Triple portrait of King Charles I |
Charles becomes convinced that Thomas is the man he’s looking for. So several of the king’s henchmen sail for Massachusetts with orders to bring Thomas back to England - alive, if possible.
Here too, the reader knows that Thomas will elude his would-be kidnappers (or assassins). Otherwise, he and Martha would not be husband and wife in The Heretic’s Daughter, set some 20 years later. Yet as the plot to seize or kill Thomas unfolds, Kent creates enough suspense to keep us turning the pages, even if we assume that Thomas will live on.
The novel’s success stems in large part from the fact that Kent's characters, particularly Martha, are fully developed and entirely believable.
When the tough-minded Martha is about to meet a minister whom she expects to dislike, for example, her natural skepticism and unconventional outlook kick in. She speculates, correctly, that the Reverend Hastings will have "no apparent vices of his own to make him humble or soft in his opinions of others who had sinned. He would be dry and sharp and, worst of all, full of purpose.
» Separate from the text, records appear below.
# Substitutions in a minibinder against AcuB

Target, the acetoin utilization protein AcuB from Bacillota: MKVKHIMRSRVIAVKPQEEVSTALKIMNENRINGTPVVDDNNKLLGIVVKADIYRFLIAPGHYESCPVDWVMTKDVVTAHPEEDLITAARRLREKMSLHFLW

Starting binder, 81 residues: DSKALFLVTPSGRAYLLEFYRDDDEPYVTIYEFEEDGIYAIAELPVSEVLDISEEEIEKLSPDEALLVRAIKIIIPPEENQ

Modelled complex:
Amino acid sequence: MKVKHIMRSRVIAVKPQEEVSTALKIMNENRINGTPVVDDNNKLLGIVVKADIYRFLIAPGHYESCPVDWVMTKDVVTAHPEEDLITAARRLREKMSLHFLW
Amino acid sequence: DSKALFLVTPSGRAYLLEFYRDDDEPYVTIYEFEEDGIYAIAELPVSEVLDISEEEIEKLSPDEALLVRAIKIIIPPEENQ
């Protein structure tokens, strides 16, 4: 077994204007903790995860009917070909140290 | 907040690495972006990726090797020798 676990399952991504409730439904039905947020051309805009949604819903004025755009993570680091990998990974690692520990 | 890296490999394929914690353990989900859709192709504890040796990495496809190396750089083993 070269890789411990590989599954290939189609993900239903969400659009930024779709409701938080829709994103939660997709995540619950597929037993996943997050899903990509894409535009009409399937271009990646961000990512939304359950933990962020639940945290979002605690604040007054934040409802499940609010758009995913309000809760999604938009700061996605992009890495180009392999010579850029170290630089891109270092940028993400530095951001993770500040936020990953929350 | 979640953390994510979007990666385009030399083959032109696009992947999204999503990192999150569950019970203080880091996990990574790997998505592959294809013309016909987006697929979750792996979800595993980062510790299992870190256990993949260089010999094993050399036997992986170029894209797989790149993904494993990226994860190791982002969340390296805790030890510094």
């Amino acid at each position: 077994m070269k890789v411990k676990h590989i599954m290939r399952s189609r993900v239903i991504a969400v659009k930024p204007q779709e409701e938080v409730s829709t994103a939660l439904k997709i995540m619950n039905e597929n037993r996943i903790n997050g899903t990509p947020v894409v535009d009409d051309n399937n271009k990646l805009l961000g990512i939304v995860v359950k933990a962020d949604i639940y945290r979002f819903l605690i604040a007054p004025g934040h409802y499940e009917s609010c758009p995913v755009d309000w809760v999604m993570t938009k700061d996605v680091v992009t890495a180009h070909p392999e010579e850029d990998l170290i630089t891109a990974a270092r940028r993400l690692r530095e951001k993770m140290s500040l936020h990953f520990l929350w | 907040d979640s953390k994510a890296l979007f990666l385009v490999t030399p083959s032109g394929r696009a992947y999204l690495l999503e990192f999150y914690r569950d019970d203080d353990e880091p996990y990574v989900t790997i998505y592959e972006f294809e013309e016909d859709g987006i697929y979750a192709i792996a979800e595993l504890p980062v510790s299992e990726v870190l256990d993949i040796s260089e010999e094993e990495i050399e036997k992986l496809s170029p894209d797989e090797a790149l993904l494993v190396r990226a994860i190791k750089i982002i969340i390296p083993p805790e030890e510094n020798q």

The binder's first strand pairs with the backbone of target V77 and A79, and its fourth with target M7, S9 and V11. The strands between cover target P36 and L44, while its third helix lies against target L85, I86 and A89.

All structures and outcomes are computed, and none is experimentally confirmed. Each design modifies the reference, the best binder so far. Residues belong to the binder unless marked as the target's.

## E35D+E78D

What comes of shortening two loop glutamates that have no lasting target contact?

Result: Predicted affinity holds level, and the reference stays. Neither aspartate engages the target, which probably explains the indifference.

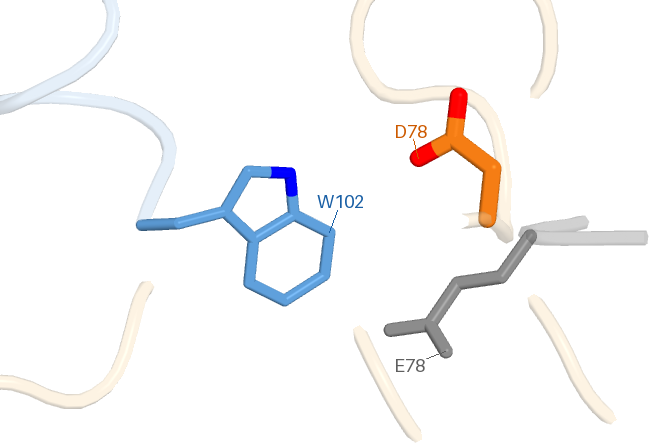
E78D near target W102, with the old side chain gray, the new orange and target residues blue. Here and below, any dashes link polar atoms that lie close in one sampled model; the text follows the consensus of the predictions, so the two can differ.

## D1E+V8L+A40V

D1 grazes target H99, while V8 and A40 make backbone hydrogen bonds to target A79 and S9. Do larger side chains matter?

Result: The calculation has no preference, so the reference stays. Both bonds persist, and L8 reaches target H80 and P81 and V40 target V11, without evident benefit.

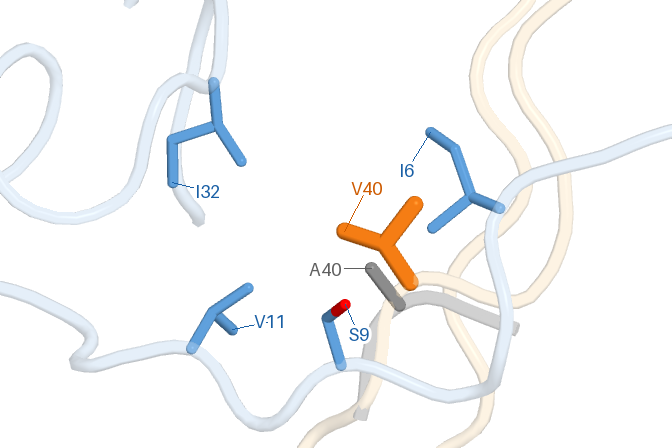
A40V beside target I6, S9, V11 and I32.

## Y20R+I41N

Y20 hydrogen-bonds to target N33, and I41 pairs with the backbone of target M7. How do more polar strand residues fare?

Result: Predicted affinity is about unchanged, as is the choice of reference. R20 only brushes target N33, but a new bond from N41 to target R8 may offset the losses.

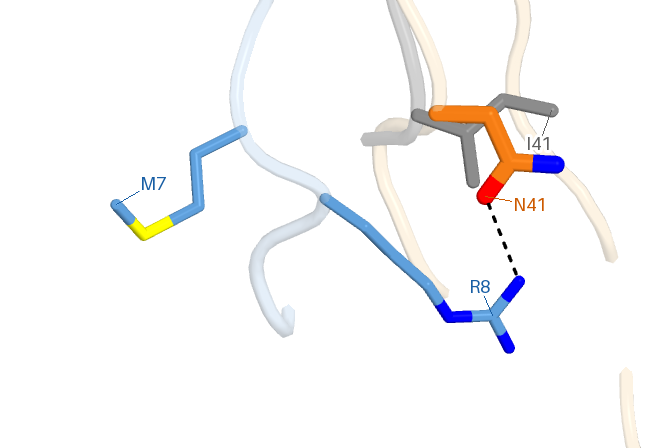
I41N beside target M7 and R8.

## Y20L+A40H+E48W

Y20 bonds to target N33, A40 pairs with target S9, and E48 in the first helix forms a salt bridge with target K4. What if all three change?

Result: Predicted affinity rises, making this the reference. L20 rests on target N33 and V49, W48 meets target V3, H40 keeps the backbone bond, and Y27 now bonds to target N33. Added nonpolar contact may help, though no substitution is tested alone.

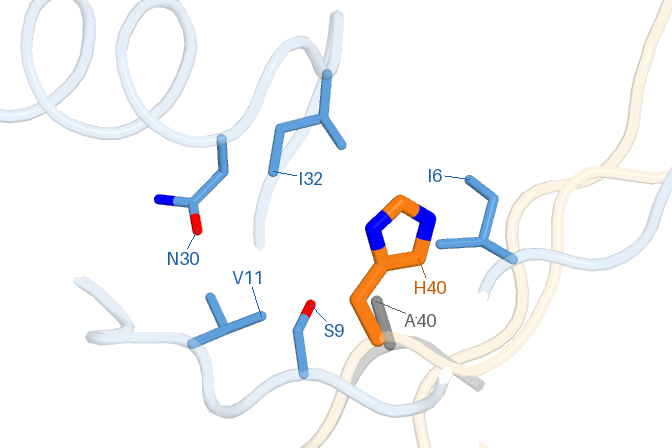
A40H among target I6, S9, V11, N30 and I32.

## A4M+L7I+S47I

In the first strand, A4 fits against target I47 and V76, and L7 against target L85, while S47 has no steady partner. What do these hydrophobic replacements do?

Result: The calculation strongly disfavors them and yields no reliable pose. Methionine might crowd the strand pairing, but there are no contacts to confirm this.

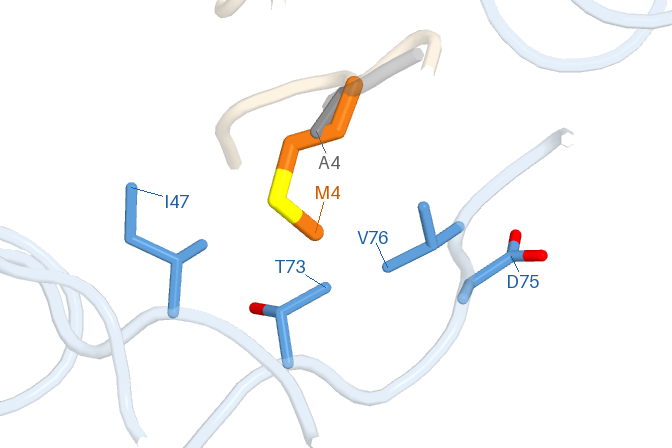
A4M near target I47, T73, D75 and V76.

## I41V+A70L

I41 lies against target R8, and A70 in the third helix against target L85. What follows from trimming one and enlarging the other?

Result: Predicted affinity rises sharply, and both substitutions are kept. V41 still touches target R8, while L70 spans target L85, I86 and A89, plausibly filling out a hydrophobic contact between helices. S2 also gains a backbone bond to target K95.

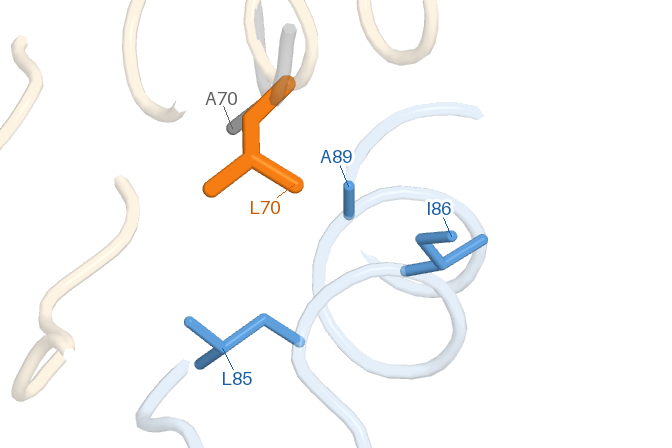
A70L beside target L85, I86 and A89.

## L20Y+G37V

He would carry within the folds of his cloak the breath of winter and peer at everyone with pale robin’s-egg eyes, uncovering and revealing every speck of unlawfulness in moral conduct, and his hands would make a punishment of every caress.”
The younger Martha in The Wolves of Andover is as independent-minded and irascible as her older self in The Heretic’s Daughter. But Thomas, who plays a secondary role in The Heretic's Daughter, emerges here as a central, if mysterious, character. His background as an anti-royalist soldier in the English Civil War slowly reveals itself as he and Martha fall in love while working as servants in the home of Martha’s cousin, Patience, and her husband Daniel.
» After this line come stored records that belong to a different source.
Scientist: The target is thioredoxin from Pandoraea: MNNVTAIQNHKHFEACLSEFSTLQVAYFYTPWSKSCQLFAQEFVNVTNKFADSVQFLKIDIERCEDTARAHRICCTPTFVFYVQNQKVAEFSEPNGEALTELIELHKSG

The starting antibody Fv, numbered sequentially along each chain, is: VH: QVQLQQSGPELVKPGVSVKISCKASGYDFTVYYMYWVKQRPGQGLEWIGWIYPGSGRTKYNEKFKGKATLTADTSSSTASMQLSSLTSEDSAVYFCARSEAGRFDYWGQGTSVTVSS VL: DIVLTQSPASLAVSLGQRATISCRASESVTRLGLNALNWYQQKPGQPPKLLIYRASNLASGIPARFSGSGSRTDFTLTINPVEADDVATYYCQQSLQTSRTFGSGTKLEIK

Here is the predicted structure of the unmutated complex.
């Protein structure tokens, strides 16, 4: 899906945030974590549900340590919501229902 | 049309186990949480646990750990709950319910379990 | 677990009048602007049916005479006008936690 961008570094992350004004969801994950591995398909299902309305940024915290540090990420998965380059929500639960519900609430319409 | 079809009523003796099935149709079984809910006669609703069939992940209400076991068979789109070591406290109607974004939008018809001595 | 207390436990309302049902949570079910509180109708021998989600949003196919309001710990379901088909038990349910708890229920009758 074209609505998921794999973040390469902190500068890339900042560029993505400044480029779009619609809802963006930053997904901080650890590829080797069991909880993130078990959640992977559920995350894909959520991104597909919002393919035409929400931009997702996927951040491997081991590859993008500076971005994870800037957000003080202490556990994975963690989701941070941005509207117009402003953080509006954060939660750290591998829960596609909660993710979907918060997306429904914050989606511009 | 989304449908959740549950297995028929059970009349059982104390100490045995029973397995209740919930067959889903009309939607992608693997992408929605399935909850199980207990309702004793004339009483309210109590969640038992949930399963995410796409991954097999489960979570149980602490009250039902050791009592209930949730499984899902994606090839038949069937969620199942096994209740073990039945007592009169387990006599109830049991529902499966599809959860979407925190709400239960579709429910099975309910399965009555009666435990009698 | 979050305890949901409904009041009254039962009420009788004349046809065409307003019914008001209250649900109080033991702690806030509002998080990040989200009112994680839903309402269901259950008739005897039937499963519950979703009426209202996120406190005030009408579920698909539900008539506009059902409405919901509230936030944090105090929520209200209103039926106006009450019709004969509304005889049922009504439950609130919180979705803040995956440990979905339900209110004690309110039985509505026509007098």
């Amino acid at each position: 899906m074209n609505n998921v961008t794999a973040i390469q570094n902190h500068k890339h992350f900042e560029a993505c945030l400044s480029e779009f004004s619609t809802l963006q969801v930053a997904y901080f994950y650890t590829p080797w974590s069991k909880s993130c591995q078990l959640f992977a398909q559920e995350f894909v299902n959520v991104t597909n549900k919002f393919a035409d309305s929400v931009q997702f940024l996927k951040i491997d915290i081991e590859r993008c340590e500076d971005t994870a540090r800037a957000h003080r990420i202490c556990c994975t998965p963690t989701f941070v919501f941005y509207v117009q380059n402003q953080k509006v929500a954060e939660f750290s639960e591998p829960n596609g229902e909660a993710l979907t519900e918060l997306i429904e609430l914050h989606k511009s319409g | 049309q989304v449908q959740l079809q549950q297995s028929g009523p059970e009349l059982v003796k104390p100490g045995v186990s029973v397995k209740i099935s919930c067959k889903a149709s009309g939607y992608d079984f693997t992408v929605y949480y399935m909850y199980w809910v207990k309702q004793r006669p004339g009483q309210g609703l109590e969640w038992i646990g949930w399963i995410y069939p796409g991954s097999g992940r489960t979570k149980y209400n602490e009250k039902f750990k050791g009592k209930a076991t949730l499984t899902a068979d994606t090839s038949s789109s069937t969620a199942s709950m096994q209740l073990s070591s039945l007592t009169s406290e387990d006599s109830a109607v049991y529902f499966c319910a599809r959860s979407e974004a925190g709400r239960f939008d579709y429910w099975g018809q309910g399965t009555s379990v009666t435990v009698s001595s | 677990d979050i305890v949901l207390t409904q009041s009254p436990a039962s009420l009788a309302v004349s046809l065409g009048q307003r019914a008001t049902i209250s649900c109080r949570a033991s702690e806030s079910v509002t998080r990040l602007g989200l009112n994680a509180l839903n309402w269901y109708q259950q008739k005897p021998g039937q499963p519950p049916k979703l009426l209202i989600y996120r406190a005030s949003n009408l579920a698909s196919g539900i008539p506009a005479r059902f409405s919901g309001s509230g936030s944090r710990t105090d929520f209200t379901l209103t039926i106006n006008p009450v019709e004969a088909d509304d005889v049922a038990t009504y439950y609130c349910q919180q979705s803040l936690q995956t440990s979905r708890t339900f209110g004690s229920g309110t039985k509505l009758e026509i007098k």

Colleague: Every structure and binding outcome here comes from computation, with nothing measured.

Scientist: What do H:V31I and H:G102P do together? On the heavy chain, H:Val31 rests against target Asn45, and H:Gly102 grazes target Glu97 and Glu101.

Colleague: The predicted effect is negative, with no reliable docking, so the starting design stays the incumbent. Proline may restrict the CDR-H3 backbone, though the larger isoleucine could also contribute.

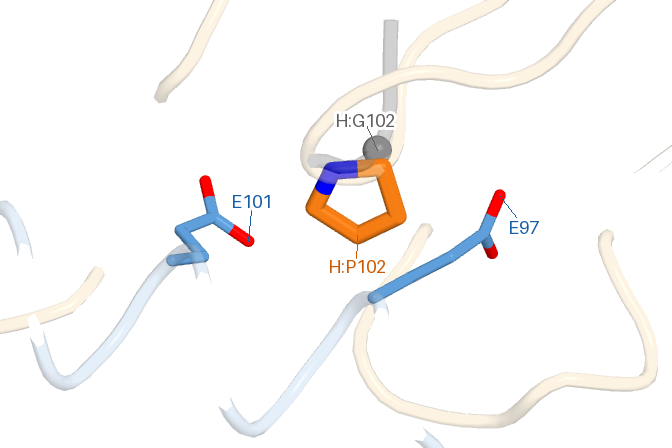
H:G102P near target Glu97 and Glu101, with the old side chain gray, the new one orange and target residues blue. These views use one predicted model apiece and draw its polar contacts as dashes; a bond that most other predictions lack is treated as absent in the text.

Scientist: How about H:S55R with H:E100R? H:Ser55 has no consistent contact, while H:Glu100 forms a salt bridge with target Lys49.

“Martha Carrier’s life and death have been well chronicled in both fictional and non-fictional works related to the Salem witch trials; she was one of the nineteen men and women hanged as a witch in 1692,” Kent said in a 2010 posting at examiner.com.
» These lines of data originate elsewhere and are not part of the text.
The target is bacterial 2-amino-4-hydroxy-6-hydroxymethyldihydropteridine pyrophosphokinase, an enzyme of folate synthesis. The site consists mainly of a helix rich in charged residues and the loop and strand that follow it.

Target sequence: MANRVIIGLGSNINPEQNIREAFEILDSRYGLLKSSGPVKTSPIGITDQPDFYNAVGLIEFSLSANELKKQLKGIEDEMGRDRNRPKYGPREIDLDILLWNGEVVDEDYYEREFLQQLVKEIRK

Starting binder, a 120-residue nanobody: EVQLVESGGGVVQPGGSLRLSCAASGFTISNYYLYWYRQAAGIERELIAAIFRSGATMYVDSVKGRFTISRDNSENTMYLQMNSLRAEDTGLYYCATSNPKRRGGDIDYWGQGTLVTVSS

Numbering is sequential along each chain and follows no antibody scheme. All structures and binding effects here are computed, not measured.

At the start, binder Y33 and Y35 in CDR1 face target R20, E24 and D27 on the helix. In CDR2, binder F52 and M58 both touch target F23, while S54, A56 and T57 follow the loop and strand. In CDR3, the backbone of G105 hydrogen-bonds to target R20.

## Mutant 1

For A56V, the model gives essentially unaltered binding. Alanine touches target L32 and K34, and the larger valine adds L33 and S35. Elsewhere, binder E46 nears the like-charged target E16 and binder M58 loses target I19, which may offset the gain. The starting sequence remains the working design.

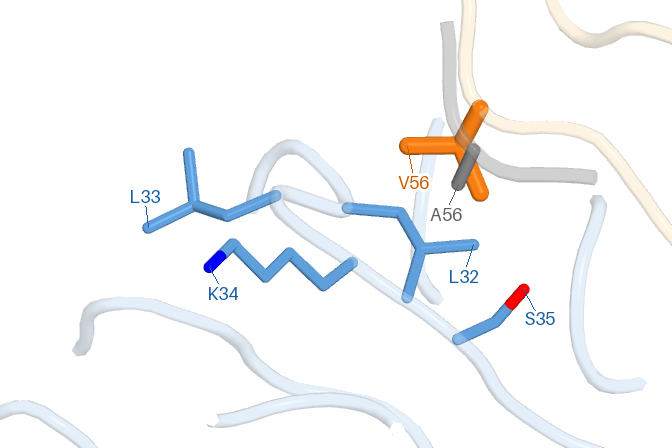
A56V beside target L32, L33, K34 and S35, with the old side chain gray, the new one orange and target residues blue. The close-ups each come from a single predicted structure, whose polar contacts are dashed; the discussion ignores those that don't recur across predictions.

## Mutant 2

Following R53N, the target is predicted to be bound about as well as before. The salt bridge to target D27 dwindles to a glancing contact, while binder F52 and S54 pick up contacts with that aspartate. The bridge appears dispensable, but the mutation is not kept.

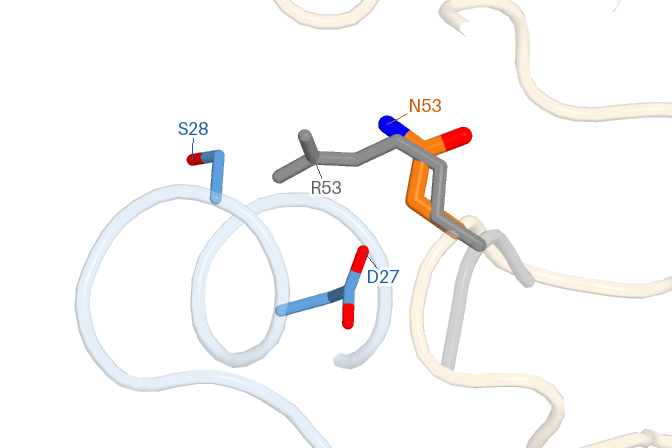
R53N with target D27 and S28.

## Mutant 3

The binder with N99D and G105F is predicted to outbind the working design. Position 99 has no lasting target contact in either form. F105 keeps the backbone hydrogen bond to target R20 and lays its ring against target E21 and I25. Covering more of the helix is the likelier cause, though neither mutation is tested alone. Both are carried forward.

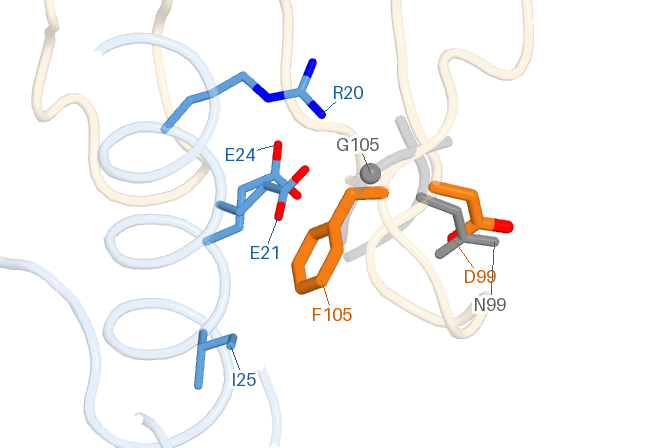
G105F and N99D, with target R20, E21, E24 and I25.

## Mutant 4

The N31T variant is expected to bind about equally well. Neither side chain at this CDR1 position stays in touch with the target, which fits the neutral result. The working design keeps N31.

“More elusive was the character of her husband, Thomas Carrier; a man my grandparents insisted lived to 109 years of age, stood seven feet tall and was one of the executioners of King Charles I of England. This giant figured prominently in my imagination for most of my childhood and it was in many ways a more daunting task developing his character for my second novel.”
A cautionary note: The Wolves of Andover (which also is available retitled as The Traitor's Wife) is not gratuitously violent by any means. But life in the 17th century could be cruel and brutal, and the novel makes that clear. If you can’t stomach descriptions of dog fighting and bear baiting, look elsewhere.